Case study 9: European Fisheries Regional Advisory Councils

The growing international recognition of the need for stakeholder participation in decision-making was given a legal basis in European fisheries management through the creation of regional advisory councils (RACs) during the 2002 reform of the CFP. RACs bring together different interests and different member states at a regional level and are the principal means for providing stakeholder advice to the EC on European fisheries management. RACs were hailed by many as the most positive development of the 2002 reform.

The RACs cover seven geographical areas, pelagic stocks and the high-seas/long-distance fleet. They include representatives from the fishing sector (catch, processing, producers etc.) and one-third representation from ‘other interests’, which includes environmental organisations, anglers and aquaculture.
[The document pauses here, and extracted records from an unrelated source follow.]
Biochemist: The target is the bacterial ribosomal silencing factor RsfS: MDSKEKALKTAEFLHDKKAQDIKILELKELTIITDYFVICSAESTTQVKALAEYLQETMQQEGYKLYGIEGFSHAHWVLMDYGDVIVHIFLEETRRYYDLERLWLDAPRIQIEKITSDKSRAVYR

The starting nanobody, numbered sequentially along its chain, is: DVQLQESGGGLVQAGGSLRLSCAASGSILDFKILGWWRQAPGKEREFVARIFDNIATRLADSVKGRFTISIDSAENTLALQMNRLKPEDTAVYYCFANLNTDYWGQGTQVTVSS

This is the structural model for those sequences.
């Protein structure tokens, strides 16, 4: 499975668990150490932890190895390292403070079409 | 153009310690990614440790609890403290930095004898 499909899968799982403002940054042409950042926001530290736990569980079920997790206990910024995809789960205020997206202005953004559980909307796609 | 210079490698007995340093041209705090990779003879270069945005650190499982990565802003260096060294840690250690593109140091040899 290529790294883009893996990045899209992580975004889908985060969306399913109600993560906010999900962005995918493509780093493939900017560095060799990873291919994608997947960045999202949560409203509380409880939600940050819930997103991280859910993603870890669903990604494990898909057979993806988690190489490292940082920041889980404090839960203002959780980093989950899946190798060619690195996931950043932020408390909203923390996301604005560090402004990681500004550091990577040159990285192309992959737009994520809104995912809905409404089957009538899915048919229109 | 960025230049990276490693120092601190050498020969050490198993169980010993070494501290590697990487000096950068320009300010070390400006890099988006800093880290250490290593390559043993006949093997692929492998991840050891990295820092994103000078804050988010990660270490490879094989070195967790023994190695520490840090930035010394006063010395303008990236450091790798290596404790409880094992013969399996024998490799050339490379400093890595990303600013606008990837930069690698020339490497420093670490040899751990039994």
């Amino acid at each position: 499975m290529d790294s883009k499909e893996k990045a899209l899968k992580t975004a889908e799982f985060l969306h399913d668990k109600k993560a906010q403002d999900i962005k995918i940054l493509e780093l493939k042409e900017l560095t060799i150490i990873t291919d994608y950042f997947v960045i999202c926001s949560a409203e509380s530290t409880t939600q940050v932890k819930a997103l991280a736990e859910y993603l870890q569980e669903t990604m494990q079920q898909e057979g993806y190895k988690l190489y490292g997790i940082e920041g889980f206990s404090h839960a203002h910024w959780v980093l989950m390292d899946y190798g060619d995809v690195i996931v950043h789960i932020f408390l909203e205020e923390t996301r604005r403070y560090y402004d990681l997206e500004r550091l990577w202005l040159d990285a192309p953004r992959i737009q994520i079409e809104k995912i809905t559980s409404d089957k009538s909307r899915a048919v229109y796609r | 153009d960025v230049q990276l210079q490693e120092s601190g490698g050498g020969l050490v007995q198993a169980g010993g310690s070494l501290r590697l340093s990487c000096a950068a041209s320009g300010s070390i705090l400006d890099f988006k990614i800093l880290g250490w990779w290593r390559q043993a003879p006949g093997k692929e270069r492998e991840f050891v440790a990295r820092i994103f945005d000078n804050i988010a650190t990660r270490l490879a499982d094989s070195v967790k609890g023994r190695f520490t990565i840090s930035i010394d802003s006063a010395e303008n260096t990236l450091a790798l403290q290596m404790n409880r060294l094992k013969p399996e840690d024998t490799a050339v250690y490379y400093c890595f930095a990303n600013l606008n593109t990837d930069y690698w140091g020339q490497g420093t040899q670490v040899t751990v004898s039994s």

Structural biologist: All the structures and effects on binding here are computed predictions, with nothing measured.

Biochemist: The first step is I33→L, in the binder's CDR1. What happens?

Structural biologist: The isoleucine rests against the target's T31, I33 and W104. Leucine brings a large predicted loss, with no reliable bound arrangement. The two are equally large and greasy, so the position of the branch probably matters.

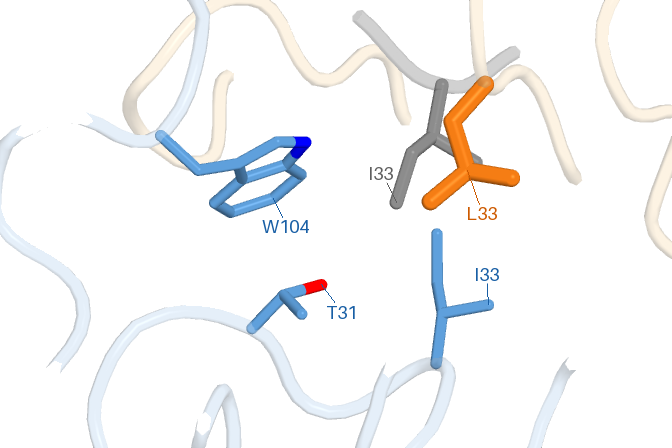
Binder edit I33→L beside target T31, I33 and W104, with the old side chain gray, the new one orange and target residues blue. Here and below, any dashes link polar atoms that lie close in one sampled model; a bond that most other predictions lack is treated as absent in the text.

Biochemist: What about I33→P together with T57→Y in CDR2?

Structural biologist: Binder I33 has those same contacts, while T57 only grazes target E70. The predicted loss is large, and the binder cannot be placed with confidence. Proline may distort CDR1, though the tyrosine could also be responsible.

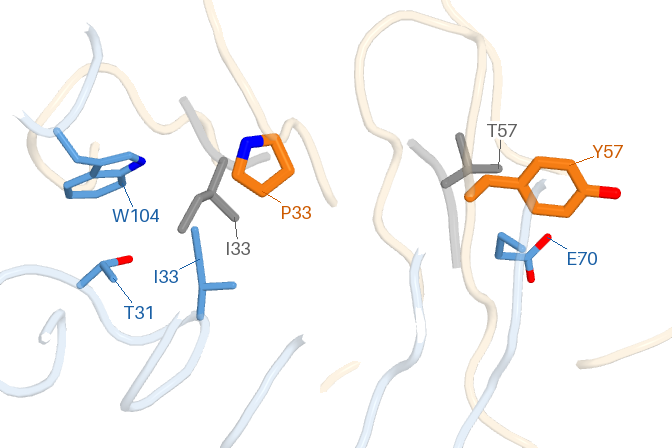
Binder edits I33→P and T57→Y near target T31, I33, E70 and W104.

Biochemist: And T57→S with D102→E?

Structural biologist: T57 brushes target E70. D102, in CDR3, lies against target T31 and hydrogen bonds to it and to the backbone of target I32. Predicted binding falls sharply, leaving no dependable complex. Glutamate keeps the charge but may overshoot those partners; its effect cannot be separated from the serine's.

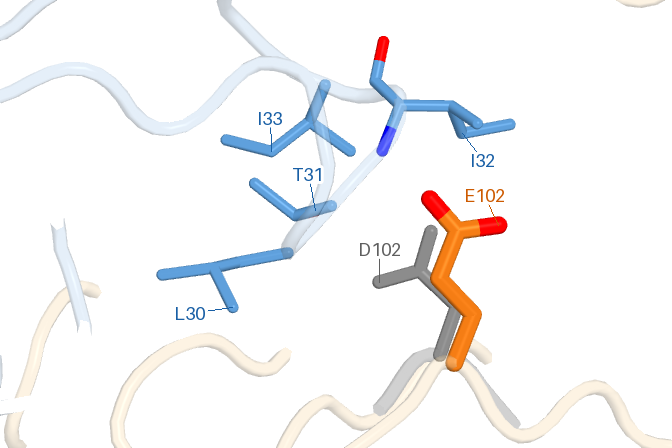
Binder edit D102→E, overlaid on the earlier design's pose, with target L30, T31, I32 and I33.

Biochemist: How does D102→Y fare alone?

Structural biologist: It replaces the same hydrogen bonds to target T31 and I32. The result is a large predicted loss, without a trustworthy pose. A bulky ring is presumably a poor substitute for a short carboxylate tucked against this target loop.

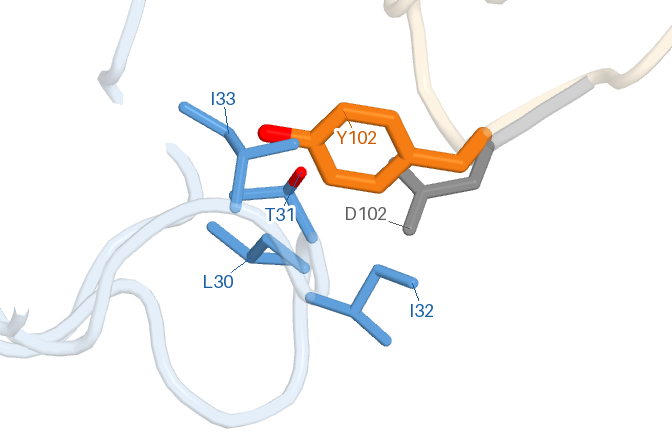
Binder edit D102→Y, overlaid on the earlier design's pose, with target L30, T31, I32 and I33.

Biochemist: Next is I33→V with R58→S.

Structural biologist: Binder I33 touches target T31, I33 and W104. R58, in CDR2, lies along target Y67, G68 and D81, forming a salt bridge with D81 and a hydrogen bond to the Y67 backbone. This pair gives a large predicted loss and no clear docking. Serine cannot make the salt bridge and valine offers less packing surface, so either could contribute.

The establishment of the RACs has improved access to information, understanding between stakeholders (including scientists and policy-makers), and understanding of the decisions made by the EC. Although RACs are clearly involved in fisheries management, their mandate is restricted to giving advice which the Commission may or may not take into account. However, the emphasis on regionalisation in the 2012 reform of the CFP suggests RACs will have an increasingly prominent role in future fisheries management.xix

References

  1. xix.   www.northseacommission.info (accessed on 20th September 2012).